Publicado em 01/12/2024 às 03h05

Vimos até falando da grita de boa parte dos governadores contra a PEC da Segurança Pública, mas é tentador fazer um prognóstico de sua aprovação ou não no congresso.

De cara surge uma dificuldade: a proposta, em si mesma, é muito ruim e só tem como ponto positivo a transformação da PRF em Polícia Ostensiva Nacional, dando mais campo de ação à instituição e criando uma alternativa que permitiria extinguir a Força Nacional de Segurança Pública, uma instituição meio fantasma, já que essencialmente composta de policiais estaduais e que, portanto, nunca acrescentou policiamento, pelo contrário, atrapalhava as Polícias Militares e Civis, que atualmente cedem seu pessoal sem uma contrapartida sequer igual.

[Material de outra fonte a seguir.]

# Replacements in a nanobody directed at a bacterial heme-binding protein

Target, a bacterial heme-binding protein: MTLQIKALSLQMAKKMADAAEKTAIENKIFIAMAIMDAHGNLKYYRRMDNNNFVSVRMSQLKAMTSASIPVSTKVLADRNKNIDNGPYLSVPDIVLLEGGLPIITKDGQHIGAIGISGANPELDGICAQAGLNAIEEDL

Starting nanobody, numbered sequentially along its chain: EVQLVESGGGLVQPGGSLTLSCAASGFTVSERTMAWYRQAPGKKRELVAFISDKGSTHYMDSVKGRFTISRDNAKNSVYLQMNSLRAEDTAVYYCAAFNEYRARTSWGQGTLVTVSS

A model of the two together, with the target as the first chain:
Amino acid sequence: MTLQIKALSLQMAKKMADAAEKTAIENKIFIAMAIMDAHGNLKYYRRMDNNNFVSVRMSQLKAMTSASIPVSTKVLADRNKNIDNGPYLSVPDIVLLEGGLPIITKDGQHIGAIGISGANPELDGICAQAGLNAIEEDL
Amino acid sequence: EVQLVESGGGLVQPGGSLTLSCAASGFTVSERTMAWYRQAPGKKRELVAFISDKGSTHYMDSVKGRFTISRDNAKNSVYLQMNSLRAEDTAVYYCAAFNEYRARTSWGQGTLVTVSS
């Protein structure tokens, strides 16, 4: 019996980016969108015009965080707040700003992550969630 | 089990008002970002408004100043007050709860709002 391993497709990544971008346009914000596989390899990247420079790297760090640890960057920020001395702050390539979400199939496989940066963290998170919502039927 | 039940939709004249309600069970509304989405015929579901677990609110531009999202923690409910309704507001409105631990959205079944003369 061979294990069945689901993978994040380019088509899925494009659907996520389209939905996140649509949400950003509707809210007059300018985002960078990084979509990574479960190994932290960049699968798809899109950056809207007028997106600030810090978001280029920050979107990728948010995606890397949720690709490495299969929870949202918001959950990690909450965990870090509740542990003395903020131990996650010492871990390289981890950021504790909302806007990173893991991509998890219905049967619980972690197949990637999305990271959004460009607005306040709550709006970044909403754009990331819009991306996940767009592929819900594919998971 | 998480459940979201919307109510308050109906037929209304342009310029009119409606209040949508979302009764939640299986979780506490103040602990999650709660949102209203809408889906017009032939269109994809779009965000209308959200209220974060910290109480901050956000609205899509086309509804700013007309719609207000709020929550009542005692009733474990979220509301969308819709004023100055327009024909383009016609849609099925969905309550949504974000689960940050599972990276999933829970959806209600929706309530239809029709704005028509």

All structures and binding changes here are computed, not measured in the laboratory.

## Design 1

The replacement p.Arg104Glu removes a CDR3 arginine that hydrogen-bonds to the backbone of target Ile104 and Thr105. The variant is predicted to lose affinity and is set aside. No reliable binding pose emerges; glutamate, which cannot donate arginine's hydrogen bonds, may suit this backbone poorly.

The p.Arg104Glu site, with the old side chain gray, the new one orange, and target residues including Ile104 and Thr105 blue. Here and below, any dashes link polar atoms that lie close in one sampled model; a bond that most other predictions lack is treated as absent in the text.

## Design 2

Viaturas da Polícia Rodoviária Federal em Viana, ES. Viaturas e agentes da PRF na Rodovia BR-262
Polícia Rodoviária Federal: uma das propostas da PEC é transformar a PRF em Polícia Ostensiva Nacional. Crédito: Carlos Alberto Silva

Uma proposta tão ruim fornecerá muita munição para os não poucos congressistas que, por serem de oposição ou virem de carreiras policiais estaduais, tendem a ser contrários. Os governadores descontentes também podem fazer pressão, assim como os integrantes das forças estaduais e municipais que, com toda razão, também estão bastante críticos, por se sentirem pessoalmente atingidos. Então é muito possível que a PEC não seja aprovada.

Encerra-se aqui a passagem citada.